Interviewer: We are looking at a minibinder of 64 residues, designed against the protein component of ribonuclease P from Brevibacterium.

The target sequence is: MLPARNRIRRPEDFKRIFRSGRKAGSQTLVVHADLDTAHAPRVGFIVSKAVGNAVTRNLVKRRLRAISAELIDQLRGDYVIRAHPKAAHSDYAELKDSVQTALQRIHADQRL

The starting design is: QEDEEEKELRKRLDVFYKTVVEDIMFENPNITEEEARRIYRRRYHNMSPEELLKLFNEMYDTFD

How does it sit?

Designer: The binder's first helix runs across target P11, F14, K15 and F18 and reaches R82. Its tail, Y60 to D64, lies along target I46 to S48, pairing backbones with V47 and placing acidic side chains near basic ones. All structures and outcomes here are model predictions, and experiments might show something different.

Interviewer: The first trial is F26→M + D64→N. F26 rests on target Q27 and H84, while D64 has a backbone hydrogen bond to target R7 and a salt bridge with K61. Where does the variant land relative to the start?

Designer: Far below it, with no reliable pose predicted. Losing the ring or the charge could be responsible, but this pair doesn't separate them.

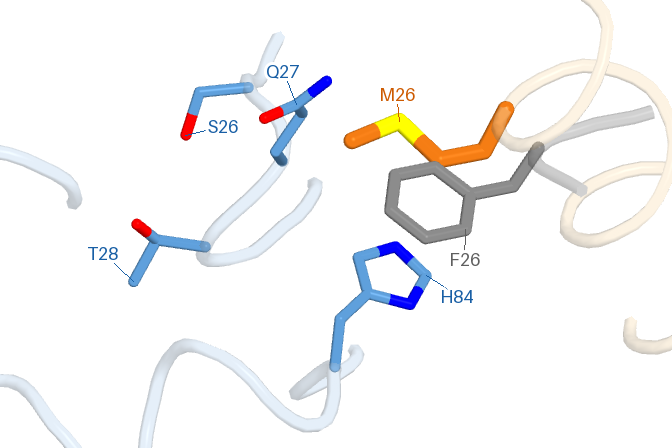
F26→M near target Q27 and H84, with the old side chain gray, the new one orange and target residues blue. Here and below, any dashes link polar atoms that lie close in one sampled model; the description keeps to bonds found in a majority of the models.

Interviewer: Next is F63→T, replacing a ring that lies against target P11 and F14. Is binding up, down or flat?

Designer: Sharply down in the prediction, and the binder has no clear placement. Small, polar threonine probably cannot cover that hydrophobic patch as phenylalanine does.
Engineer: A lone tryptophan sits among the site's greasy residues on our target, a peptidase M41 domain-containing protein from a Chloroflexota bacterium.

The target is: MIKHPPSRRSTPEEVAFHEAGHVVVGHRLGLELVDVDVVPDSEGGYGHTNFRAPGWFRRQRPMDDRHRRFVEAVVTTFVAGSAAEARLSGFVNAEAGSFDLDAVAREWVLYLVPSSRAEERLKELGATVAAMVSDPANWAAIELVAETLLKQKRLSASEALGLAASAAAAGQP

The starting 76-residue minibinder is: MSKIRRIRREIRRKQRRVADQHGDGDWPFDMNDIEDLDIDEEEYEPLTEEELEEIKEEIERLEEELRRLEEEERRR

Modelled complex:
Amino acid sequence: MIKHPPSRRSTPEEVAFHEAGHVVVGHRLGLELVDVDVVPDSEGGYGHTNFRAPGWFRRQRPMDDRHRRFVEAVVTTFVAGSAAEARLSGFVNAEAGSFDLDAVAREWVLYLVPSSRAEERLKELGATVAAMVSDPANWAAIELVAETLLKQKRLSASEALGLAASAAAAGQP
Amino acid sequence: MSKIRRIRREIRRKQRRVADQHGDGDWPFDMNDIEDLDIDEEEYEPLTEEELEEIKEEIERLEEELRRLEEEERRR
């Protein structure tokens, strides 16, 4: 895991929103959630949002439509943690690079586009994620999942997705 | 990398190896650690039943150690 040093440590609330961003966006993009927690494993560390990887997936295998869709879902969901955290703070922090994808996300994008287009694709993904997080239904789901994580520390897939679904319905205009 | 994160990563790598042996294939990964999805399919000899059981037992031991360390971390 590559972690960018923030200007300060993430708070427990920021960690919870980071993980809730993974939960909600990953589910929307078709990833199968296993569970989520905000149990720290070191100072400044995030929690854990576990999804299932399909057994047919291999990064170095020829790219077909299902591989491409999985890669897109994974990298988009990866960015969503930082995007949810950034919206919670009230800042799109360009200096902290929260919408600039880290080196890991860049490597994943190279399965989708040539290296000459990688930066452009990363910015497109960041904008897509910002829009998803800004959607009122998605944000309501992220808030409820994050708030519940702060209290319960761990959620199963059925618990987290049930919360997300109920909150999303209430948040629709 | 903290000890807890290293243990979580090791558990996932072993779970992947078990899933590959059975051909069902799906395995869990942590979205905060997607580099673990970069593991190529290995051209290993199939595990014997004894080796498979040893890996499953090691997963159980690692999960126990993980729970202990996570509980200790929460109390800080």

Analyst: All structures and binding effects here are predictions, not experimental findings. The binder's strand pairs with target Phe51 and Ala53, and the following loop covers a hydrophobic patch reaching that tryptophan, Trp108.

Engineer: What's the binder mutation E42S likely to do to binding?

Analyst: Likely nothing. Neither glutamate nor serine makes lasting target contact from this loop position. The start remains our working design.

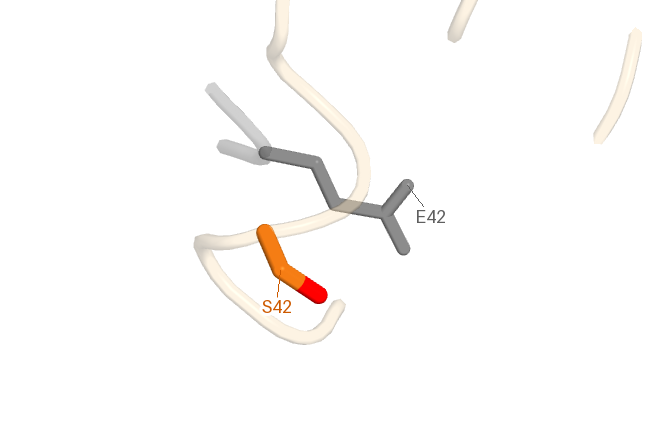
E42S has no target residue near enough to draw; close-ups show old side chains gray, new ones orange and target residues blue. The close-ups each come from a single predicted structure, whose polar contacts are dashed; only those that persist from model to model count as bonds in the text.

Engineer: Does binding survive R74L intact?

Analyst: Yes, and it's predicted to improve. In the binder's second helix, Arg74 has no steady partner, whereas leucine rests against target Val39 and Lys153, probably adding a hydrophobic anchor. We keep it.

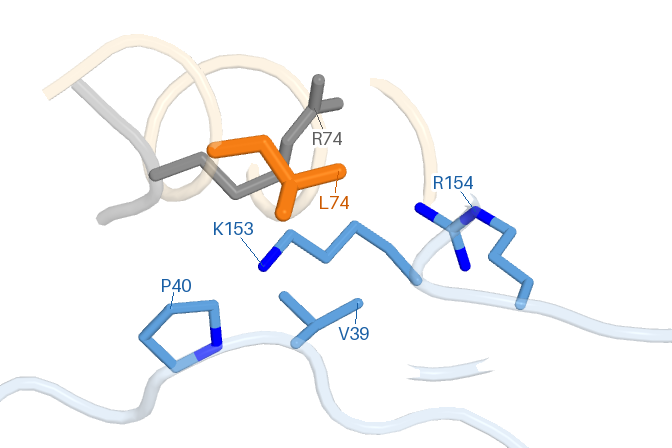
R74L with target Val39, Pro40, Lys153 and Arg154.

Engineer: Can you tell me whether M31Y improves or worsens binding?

◆ **The problem**:
Word for word, give the data above again, without any images.

◆ **Completed exercise**:
Interviewer: We are looking at a minibinder of 64 residues, designed against the protein component of ribonuclease P from Brevibacterium.

The target sequence is: MLPARNRIRRPEDFKRIFRSGRKAGSQTLVVHADLDTAHAPRVGFIVSKAVGNAVTRNLVKRRLRAISAELIDQLRGDYVIRAHPKAAHSDYAELKDSVQTALQRIHADQRL

The starting design is: QEDEEEKELRKRLDVFYKTVVEDIMFENPNITEEEARRIYRRRYHNMSPEELLKLFNEMYDTFD

How does it sit?

Designer: The binder's first helix runs across target P11, F14, K15 and F18 and reaches R82. Its tail, Y60 to D64, lies along target I46 to S48, pairing backbones with V47 and placing acidic side chains near basic ones. All structures and outcomes here are model predictions, and experiments might show something different.

Interviewer: The first trial is F26→M + D64→N. F26 rests on target Q27 and H84, while D64 has a backbone hydrogen bond to target R7 and a salt bridge with K61. Where does the variant land relative to the start?

Designer: Far below it, with no reliable pose predicted. Losing the ring or the charge could be responsible, but this pair doesn't separate them.

F26→M near target Q27 and H84, with the old side chain gray, the new one orange and target residues blue. Here and below, any dashes link polar atoms that lie close in one sampled model; the description keeps to bonds found in a majority of the models.

Interviewer: Next is F63→T, replacing a ring that lies against target P11 and F14. Is binding up, down or flat?

Designer: Sharply down in the prediction, and the binder has no clear placement. Small, polar threonine probably cannot cover that hydrophobic patch as phenylalanine does.
Engineer: A lone tryptophan sits among the site's greasy residues on our target, a peptidase M41 domain-containing protein from a Chloroflexota bacterium.

The target is: MIKHPPSRRSTPEEVAFHEAGHVVVGHRLGLELVDVDVVPDSEGGYGHTNFRAPGWFRRQRPMDDRHRRFVEAVVTTFVAGSAAEARLSGFVNAEAGSFDLDAVAREWVLYLVPSSRAEERLKELGATVAAMVSDPANWAAIELVAETLLKQKRLSASEALGLAASAAAAGQP

The starting 76-residue minibinder is: MSKIRRIRREIRRKQRRVADQHGDGDWPFDMNDIEDLDIDEEEYEPLTEEELEEIKEEIERLEEELRRLEEEERRR

Modelled complex:
Amino acid sequence: MIKHPPSRRSTPEEVAFHEAGHVVVGHRLGLELVDVDVVPDSEGGYGHTNFRAPGWFRRQRPMDDRHRRFVEAVVTTFVAGSAAEARLSGFVNAEAGSFDLDAVAREWVLYLVPSSRAEERLKELGATVAAMVSDPANWAAIELVAETLLKQKRLSASEALGLAASAAAAGQP
Amino acid sequence: MSKIRRIRREIRRKQRRVADQHGDGDWPFDMNDIEDLDIDEEEYEPLTEEELEEIKEEIERLEEELRRLEEEERRR
């Protein structure tokens, strides 16, 4: 895991929103959630949002439509943690690079586009994620999942997705 | 990398190896650690039943150690 040093440590609330961003966006993009927690494993560390990887997936295998869709879902969901955290703070922090994808996300994008287009694709993904997080239904789901994580520390897939679904319905205009 | 994160990563790598042996294939990964999805399919000899059981037992031991360390971390 590559972690960018923030200007300060993430708070427990920021960690919870980071993980809730993974939960909600990953589910929307078709990833199968296993569970989520905000149990720290070191100072400044995030929690854990576990999804299932399909057994047919291999990064170095020829790219077909299902591989491409999985890669897109994974990298988009990866960015969503930082995007949810950034919206919670009230800042799109360009200096902290929260919408600039880290080196890991860049490597994943190279399965989708040539290296000459990688930066452009990363910015497109960041904008897509910002829009998803800004959607009122998605944000309501992220808030409820994050708030519940702060209290319960761990959620199963059925618990987290049930919360997300109920909150999303209430948040629709 | 903290000890807890290293243990979580090791558990996932072993779970992947078990899933590959059975051909069902799906395995869990942590979205905060997607580099673990970069593991190529290995051209290993199939595990014997004894080796498979040893890996499953090691997963159980690692999960126990993980729970202990996570509980200790929460109390800080």

Analyst: All structures and binding effects here are predictions, not experimental findings. The binder's strand pairs with target Phe51 and Ala53, and the following loop covers a hydrophobic patch reaching that tryptophan, Trp108.

Engineer: What's the binder mutation E42S likely to do to binding?

Analyst: Likely nothing. Neither glutamate nor serine makes lasting target contact from this loop position. The start remains our working design.

E42S has no target residue near enough to draw; close-ups show old side chains gray, new ones orange and target residues blue. The close-ups each come from a single predicted structure, whose polar contacts are dashed; only those that persist from model to model count as bonds in the text.

Engineer: Does binding survive R74L intact?

Analyst: Yes, and it's predicted to improve. In the binder's second helix, Arg74 has no steady partner, whereas leucine rests against target Val39 and Lys153, probably adding a hydrophobic anchor. We keep it.

R74L with target Val39, Pro40, Lys153 and Arg154.

Engineer: Can you tell me whether M31Y improves or worsens binding?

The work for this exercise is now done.